An effective sponsored talk was presented by Björn Walse of SARomics Biostructures and Red Glead Discovery, who described weak affinity chromatography (WAC). Once they saw the schedule for DDC, they looked for a target that would be presented shortly before their presentation, and chose the protein USP7 as a test case. Beginning in January, they screened a library of 1200 fragments to obtain 34 hits, of which 7 confirmed in a thermal shift assay. This led to an SAR-by-catalog experiment, and 11 of the 31 fragments tested showed activity, as did a Genentech positive control compound.

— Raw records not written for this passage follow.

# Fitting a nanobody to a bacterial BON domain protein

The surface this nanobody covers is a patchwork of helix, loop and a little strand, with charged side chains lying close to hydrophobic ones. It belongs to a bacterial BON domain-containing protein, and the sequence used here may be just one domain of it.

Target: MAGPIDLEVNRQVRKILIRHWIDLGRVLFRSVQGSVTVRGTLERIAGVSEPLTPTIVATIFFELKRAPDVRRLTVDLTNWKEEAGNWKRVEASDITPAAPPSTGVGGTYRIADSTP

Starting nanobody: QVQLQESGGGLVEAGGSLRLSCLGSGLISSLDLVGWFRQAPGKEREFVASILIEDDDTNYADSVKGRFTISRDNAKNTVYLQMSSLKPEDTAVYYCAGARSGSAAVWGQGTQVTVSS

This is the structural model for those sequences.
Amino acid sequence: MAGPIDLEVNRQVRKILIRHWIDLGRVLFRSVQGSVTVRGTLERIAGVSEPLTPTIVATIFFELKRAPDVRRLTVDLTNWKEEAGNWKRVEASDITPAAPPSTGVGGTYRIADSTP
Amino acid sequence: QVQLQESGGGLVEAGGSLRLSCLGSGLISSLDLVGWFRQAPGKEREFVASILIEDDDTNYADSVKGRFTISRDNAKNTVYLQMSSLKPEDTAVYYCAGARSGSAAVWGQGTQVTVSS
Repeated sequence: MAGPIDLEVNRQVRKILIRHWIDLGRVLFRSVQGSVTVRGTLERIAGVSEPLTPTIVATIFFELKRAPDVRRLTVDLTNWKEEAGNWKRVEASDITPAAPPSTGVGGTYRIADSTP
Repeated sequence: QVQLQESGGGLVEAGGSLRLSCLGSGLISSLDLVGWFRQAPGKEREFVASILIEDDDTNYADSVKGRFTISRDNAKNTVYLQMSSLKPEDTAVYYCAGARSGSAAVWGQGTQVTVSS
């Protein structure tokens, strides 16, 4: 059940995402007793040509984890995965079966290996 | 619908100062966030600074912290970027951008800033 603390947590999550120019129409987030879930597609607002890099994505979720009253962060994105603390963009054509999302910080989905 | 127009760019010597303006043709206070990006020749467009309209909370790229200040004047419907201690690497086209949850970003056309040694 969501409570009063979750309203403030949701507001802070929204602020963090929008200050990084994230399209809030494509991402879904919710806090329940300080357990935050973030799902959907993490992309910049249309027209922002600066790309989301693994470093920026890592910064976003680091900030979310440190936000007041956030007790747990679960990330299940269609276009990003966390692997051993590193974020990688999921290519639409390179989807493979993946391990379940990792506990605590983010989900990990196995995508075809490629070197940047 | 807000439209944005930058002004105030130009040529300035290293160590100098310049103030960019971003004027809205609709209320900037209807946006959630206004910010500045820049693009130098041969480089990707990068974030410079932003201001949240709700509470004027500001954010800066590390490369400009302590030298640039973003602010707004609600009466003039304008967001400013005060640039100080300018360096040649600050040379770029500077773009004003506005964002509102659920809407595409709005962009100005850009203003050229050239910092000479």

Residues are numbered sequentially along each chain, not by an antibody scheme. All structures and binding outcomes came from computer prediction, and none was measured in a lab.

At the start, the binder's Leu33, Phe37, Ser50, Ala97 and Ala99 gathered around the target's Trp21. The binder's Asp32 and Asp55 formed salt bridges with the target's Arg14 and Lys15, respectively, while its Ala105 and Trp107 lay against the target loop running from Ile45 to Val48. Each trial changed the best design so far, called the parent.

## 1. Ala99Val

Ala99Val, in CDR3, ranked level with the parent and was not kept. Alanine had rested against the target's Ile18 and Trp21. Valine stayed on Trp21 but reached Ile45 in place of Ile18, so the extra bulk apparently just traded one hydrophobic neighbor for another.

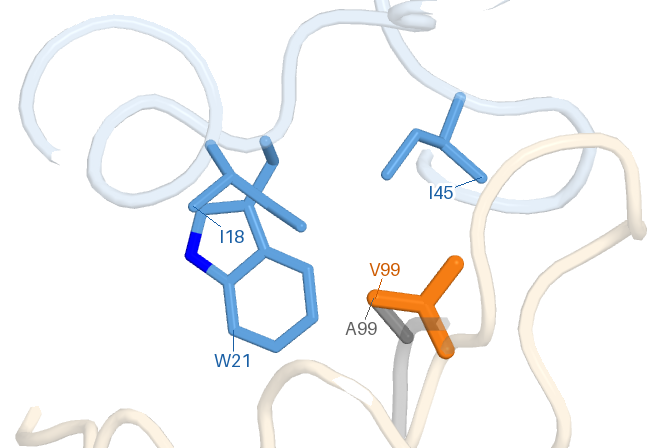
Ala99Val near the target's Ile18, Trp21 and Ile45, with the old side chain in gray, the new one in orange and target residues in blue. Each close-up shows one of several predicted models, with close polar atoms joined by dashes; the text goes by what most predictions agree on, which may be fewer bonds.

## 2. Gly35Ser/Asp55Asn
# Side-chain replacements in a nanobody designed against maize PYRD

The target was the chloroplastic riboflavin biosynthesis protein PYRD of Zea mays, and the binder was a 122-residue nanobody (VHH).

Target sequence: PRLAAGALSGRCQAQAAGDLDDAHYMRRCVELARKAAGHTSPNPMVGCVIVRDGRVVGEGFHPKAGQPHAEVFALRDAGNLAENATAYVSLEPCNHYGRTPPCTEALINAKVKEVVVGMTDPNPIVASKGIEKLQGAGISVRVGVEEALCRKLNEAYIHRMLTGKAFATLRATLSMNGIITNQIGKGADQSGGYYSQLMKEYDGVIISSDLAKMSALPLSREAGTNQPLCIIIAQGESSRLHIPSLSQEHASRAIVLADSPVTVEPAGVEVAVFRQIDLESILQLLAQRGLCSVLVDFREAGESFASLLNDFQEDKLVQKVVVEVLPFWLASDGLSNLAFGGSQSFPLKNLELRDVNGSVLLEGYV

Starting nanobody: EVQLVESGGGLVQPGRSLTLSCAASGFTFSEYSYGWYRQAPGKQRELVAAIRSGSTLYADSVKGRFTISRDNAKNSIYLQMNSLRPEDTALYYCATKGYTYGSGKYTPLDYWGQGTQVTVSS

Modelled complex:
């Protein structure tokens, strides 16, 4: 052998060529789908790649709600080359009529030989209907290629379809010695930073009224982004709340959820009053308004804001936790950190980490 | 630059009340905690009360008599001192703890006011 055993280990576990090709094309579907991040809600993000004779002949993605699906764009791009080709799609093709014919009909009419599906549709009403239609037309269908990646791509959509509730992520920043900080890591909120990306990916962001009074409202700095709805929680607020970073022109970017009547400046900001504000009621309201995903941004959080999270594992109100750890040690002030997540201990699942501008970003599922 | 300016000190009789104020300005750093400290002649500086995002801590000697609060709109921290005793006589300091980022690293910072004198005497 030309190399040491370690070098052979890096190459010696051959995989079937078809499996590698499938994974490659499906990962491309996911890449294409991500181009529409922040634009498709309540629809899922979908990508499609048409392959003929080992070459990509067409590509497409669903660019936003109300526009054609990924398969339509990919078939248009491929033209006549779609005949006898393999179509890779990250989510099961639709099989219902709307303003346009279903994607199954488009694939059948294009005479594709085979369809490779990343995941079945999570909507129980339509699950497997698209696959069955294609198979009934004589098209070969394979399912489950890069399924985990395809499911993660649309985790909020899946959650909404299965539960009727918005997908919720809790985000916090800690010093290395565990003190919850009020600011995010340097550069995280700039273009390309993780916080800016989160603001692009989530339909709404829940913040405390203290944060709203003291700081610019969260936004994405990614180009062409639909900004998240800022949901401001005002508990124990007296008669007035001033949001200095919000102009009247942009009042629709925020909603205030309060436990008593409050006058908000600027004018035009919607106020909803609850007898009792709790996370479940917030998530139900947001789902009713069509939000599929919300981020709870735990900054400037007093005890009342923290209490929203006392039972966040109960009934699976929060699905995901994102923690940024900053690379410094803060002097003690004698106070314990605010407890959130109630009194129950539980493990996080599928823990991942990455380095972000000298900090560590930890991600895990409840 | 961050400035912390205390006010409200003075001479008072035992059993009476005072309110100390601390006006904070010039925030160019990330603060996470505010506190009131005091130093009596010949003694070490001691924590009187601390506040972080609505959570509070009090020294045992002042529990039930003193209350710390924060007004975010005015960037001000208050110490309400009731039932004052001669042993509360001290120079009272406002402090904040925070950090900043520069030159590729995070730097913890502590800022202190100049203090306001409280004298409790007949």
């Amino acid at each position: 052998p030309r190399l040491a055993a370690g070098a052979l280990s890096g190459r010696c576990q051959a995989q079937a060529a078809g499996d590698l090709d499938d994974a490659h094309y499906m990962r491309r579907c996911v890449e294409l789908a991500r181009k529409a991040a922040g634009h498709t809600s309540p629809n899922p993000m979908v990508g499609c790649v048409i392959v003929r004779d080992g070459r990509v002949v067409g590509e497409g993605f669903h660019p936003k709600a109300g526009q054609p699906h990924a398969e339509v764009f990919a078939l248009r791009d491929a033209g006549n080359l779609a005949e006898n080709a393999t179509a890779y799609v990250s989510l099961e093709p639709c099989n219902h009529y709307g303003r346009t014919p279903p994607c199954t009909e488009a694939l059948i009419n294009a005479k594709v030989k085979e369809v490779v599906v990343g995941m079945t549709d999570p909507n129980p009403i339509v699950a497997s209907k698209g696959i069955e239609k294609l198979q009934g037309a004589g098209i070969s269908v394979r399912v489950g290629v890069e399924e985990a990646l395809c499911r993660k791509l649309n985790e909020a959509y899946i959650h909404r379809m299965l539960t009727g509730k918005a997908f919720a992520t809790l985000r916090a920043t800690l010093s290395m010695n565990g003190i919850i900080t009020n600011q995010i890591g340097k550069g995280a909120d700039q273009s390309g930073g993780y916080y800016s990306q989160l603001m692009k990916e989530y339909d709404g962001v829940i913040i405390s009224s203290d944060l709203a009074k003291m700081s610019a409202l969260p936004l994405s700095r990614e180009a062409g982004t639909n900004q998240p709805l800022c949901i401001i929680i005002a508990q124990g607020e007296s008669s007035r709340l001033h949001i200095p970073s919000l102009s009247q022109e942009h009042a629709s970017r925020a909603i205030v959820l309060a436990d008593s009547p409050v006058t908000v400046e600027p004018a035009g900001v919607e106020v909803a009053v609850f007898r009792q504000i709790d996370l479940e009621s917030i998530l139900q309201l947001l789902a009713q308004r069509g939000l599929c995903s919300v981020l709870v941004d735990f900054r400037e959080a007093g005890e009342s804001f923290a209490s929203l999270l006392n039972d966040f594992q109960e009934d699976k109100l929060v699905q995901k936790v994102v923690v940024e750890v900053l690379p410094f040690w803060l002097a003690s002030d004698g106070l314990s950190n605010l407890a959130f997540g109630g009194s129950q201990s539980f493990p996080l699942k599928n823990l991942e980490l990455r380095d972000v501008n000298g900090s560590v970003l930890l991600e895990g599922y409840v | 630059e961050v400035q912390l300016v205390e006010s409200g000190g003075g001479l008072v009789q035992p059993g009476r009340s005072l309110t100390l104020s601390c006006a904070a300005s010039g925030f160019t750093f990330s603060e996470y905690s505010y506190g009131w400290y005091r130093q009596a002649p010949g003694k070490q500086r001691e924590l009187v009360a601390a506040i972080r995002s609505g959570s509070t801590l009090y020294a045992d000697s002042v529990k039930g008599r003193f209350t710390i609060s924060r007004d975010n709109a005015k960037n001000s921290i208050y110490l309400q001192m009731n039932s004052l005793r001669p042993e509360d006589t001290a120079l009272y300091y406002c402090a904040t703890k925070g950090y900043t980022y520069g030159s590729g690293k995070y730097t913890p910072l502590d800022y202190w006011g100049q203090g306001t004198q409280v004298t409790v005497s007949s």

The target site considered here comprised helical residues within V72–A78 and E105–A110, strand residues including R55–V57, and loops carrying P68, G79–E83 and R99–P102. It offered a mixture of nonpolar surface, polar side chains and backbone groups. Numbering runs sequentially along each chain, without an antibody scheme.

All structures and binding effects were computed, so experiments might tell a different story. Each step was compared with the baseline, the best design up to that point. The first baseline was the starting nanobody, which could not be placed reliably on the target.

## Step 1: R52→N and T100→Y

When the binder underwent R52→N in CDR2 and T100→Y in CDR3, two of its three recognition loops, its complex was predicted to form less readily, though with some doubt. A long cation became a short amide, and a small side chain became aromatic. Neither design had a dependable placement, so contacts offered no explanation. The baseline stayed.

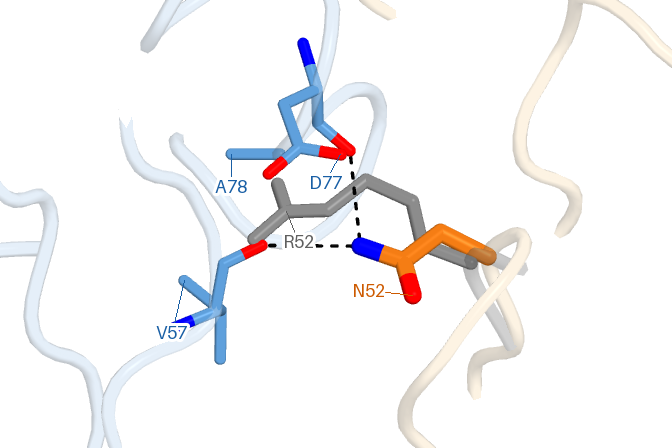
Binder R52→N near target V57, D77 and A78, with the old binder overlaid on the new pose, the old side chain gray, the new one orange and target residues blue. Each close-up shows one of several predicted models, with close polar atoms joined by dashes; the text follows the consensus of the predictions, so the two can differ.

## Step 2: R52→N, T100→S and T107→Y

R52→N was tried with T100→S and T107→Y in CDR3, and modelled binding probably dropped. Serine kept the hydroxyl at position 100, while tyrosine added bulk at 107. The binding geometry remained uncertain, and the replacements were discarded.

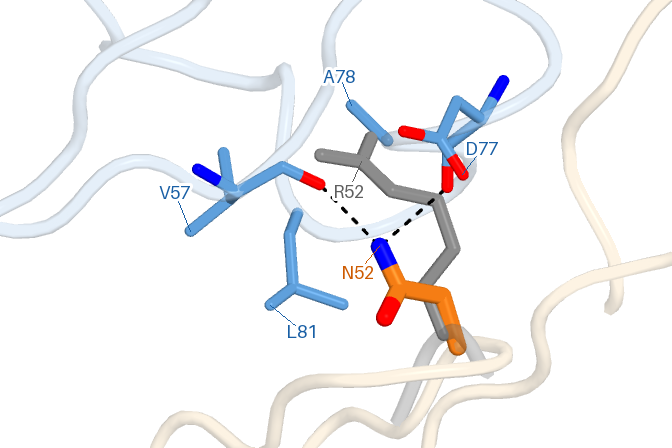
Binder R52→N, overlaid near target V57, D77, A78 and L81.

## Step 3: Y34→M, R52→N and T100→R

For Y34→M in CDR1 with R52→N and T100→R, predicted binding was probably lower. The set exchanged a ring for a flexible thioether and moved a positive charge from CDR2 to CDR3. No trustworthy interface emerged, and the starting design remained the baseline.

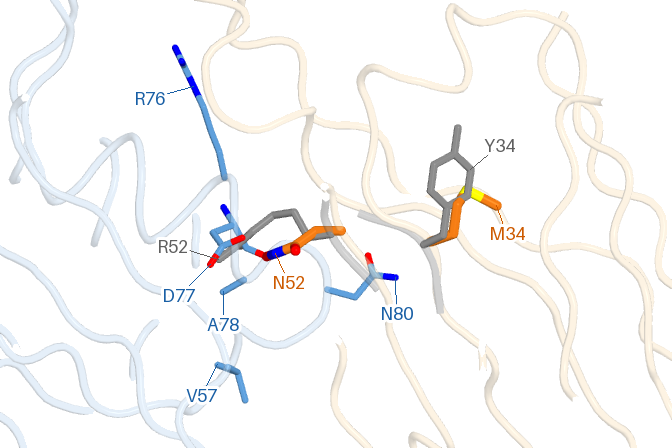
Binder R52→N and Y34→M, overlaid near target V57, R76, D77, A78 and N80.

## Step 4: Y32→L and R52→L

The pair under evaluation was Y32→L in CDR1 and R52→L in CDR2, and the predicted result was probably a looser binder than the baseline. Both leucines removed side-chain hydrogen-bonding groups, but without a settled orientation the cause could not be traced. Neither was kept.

All methods can generate false positives and false negatives (see for example here and here), some of which were described in an excellent talk by Engi Hassaan of Philipps University. Engi discussed how improving the sensitivity of an STD assay by decreasing salt concentration identified more fragments that had previously been found by crystallographic screening. She also presented a case study of how introducing a tryptophan residue into a small protein to facilitate purification led to problems down the road when the tryptophan side chain blocked a key pocket in the crystal lattice. Gregg Siegal (ZoBio) also highlighted a case where a fragment bound to the dimer interface in a crystal structure, whereas in solution the fragment bound to the active site, as observed by NMR.

Finally, among computational methods, Pawel Sledz (University of Zurich) gave a nice overview of the SEED and AutoCouple methods, while Paul Hawkins (OpenEye) described rapid searching of more than 10 billion chemical structures using ROCS (rapid overlay of chemical features). SkyFragNet is looking closer with each passing year.

There is much more to say, so please feel free to comment. Several good events are still coming up this year, and mark your calendar for 2020, when DDC returns to San Diego April 13-17!